— Этого мало, — отрезаю.
— СТОЙ! Да что же это... — Акаев снова замахивается, — ЛАДНО!
Гоша выдаёт нам всё, что знает.
— А теперь назови хотя бы одну причину, чтобы я сохранил твою жалкую жизнь, — зловеще улыбаюсь.
— ЭЙ! Я же всё рассказал! — верещит он.
— Мне флешка нужна была, а ты ее просрал. Какой смысл в этой информации? Если нам самим придется доставать её у Антонова?
— Яр! Ну пожалуйста... ну блядь... так, стой! У меня есть кое-что, что сможет вас заинтересовать.
Марат идёт в ванную, смывает с кулаков Гошину кровь.
— Интересно...
— ВОТ! — он указывает на шкаф, где стоят его семейные фотки.
— Что?
Он подскакивает, семенит туда. Затем достаёт одну фотографию и протягивает мне.
— Моя падчерица, Карина. Берите её и делайте, что хотите. Она не девственница, но шлюхой станет отменной. Или продайте кому из своих... А от меня отъебитесь.
Гляжу на фотку и вижу красивую невинную девушку. Она улыбается. В этой улыбке столько чистого света! И в сердце что-то ёкает. То, что, как я думал, уже давно сдохло.
— Ну блядь, не то! — голос Марата возвращает меня в реальность.
Мы в нашей квартире. Я сижу на кожаном диване, смотрю в огромное панорамное окно на ночную Москву. Курю. Держу в руках смятую фотографию Карины. Разворачиваюсь.
— Давай, лапа, одевайся и топай, — шипит Акаев, затем вручает танцовщице бабки за несостоявшееся выступление.
— Я же говорил, — протягиваю ладонь, куда друг вкладывает купюру.
Мы поспорили, что после нашей ночи с Кариной ему не захочется другую девочку. Так и вышло.
— Не могу я, — плюхается рядом, — она в мозгах прям засела. Вот вроде стриптизёрша, а невинная такая... словно её никто никогда не трогал.
Он выхватывает из моих рук фото. Проводит пальцами по улыбающемуся личику Карины.
— Как думаешь, — закуривает, — Гоша ее... ну того... самого? Трахал?
Молчу. Я и сам долго об этом думал. К сожалению, все факты, полученные мной в нашу первую ночь, говорят в поддержку этой теории. То, как она каменела, зажималась. Словно боялась мужчин...
— Скорее всего.
— Бедная перчинка. Урою мудака! — рычит Марат, — нужно было ещё тогда ему череп размозжить.

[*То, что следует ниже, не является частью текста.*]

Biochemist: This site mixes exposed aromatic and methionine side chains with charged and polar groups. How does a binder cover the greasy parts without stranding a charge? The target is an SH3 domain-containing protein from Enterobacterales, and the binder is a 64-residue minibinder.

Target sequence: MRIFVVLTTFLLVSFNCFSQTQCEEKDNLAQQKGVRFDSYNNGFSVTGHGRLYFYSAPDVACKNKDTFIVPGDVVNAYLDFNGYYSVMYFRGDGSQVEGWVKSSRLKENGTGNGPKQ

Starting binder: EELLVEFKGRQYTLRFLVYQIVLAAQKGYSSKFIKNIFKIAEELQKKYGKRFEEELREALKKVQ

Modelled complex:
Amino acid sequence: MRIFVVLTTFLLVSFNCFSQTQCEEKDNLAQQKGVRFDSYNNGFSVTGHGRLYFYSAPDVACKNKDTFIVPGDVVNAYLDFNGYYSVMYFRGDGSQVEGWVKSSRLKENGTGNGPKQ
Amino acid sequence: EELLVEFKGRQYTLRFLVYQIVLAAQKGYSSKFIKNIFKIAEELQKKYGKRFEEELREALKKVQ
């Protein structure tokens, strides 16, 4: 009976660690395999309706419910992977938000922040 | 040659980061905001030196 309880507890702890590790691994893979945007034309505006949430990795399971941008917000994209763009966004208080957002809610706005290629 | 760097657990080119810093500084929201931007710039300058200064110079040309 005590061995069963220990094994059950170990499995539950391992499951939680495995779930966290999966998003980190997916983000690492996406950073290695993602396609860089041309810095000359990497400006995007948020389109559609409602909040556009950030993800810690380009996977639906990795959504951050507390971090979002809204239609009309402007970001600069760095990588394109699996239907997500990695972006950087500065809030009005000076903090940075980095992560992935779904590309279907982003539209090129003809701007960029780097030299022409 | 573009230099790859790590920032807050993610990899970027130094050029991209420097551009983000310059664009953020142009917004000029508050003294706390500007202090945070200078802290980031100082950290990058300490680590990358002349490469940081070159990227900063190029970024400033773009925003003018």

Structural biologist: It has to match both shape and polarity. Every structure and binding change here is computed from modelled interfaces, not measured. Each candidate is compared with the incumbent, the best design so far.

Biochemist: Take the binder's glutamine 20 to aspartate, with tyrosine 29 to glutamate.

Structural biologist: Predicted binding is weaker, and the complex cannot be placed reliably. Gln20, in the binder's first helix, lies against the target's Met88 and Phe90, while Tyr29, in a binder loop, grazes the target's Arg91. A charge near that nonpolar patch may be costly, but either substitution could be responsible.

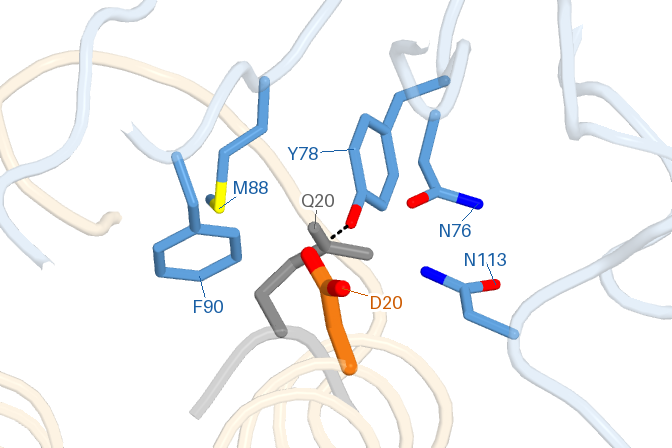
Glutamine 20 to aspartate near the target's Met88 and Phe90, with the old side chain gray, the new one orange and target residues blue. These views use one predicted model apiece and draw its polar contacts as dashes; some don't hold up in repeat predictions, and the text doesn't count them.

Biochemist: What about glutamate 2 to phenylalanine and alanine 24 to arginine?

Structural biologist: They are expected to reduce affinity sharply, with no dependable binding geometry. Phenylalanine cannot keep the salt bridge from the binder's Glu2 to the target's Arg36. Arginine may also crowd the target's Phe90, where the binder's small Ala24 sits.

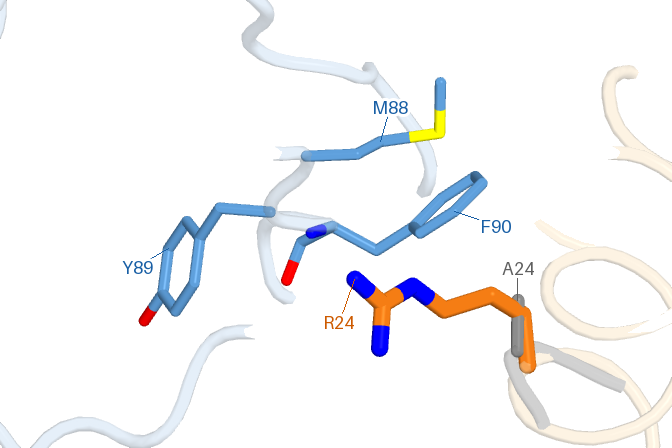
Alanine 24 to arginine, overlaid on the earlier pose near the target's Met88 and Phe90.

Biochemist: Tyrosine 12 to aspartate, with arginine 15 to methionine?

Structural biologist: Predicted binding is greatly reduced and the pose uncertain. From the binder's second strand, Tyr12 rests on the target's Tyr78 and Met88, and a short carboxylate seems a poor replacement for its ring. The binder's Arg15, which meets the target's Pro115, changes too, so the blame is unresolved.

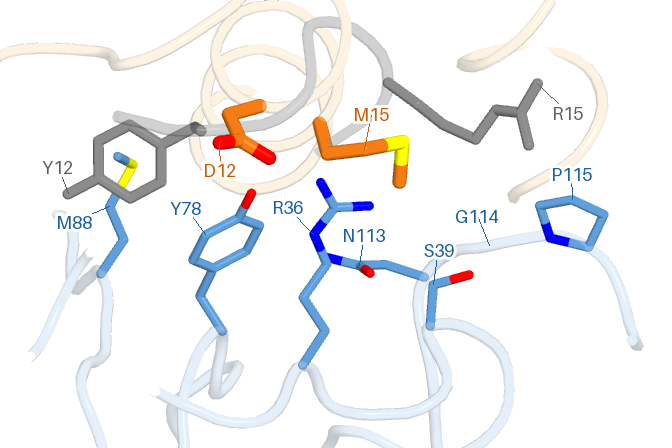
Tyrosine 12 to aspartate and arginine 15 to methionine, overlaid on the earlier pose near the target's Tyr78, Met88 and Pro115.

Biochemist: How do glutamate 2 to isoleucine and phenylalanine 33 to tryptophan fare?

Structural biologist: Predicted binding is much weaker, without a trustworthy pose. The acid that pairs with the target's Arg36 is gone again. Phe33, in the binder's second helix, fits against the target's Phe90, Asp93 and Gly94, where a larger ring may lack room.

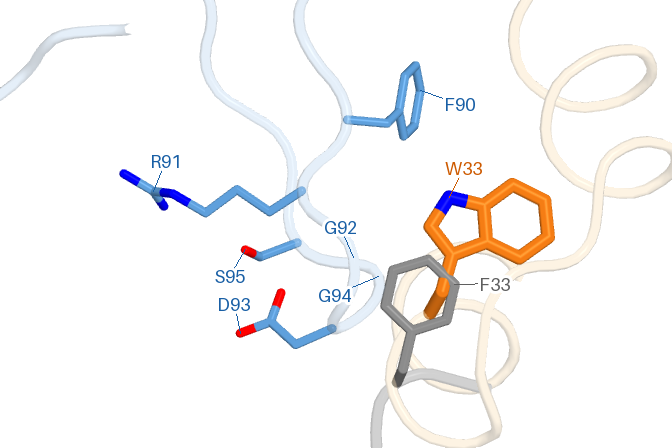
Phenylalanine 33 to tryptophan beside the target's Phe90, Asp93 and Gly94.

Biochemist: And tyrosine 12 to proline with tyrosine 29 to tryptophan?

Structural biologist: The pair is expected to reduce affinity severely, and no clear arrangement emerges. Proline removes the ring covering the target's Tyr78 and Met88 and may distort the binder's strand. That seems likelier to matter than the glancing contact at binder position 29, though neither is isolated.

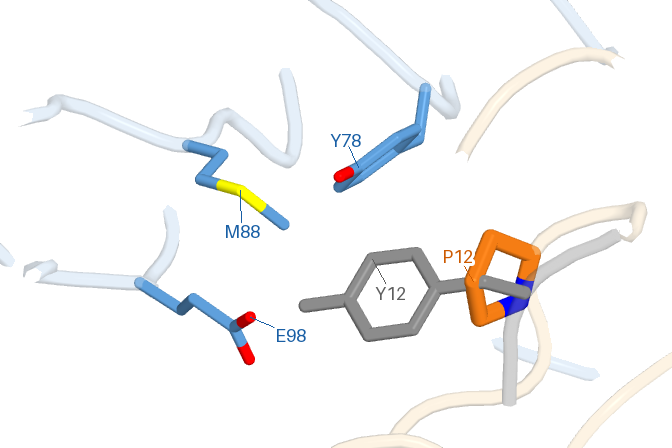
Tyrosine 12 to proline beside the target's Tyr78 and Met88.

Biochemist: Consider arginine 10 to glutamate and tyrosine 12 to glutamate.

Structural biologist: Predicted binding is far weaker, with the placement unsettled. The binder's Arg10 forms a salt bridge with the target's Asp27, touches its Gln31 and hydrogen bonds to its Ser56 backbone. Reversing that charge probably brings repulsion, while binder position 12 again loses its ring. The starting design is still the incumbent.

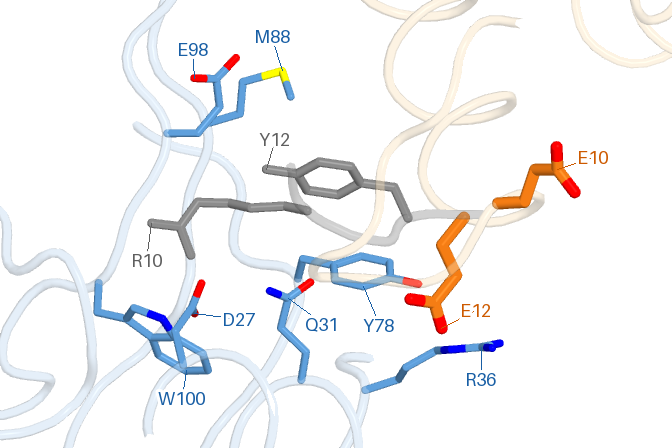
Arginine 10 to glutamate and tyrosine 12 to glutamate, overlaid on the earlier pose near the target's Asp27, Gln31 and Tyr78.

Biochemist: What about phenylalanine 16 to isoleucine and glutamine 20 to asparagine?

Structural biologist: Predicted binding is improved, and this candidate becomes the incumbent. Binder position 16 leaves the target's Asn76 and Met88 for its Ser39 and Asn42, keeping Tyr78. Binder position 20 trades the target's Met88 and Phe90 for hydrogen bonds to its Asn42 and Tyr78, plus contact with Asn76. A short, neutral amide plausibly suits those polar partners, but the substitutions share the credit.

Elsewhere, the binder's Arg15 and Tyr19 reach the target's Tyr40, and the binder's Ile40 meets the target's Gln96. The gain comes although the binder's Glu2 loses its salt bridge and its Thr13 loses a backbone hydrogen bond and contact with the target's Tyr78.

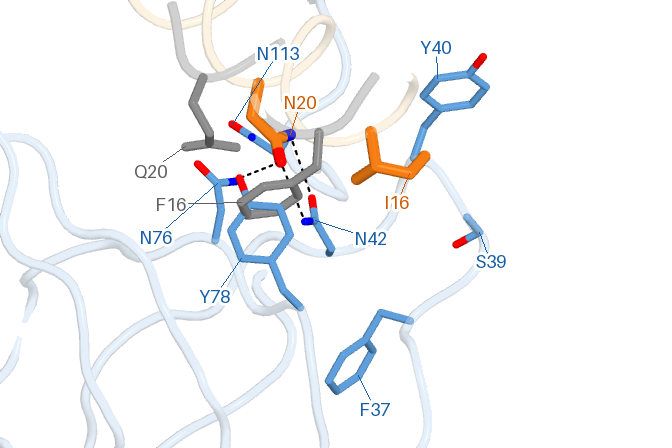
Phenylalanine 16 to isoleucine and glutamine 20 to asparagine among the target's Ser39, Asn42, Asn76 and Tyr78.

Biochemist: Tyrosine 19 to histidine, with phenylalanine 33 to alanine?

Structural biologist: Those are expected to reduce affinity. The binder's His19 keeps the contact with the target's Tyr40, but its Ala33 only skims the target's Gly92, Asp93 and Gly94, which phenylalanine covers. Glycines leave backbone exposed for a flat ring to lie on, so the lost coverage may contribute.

— У тебя будет такой шанс. Тогда я оставил его дальше существовать, не зная подробностей. Но я всё выясню. Если он растлил Карину, ублюдку не поздоровится.
— И как ты планируешь узнать? — друг вытягивает ноги, задумчиво глядит в панорамное окно нашего пентхауса.
— Она сама нам расскажет.
И вот, я стою у машины, кручу в руках телефон, жду Карину и Марата. Этот короткий вечер у Антонова стал испытанием моей выдержки. Ревную эту девчонку к каждому столбу. Все богатеи, как увидели ее, сразу захотели себе. Но она не принадлежит им. Эта девочка наша.
Когда вижу их, открываю дверь машины. В этом платье Карри очень красива. Она вообще безумно сексуальная и горячая девочка. После приватной ночи я не мог думать ни о ком, кроме неё. Но мне до сих пор не даёт покоя тот ее левый оргазм. Симулировала ведь! Нахуя?
— Прыгай, — говорю ей.
Девочка повинуется и залезает на заднее сидение.
— Жучок поставил? — коротко спрашиваю Марата.
— Да.
Мы с ним садимся по обе стороны от Карины. Акаев тут же залезает к ней под юбку. Я и сам еле держусь. Но пока лишь смотрю.
Как мурашки ползут по её загорелой коже. Ловлю каждый томный вздох.
— Карри... — рычит друг, — наконец-то ты в наших руках.
Она тяжело дышит. Но молчит. Обычно эта девочка остра на язык.
— Испугалась? — шепчу ей на ушко, прихватывая его губами.
— Ах! — стонет она, затем испуганно таращится на водителя, — может, не здесь? Мы не одни...
— Олежа! — говорю водиле, — закрой шторку. И заткни уши!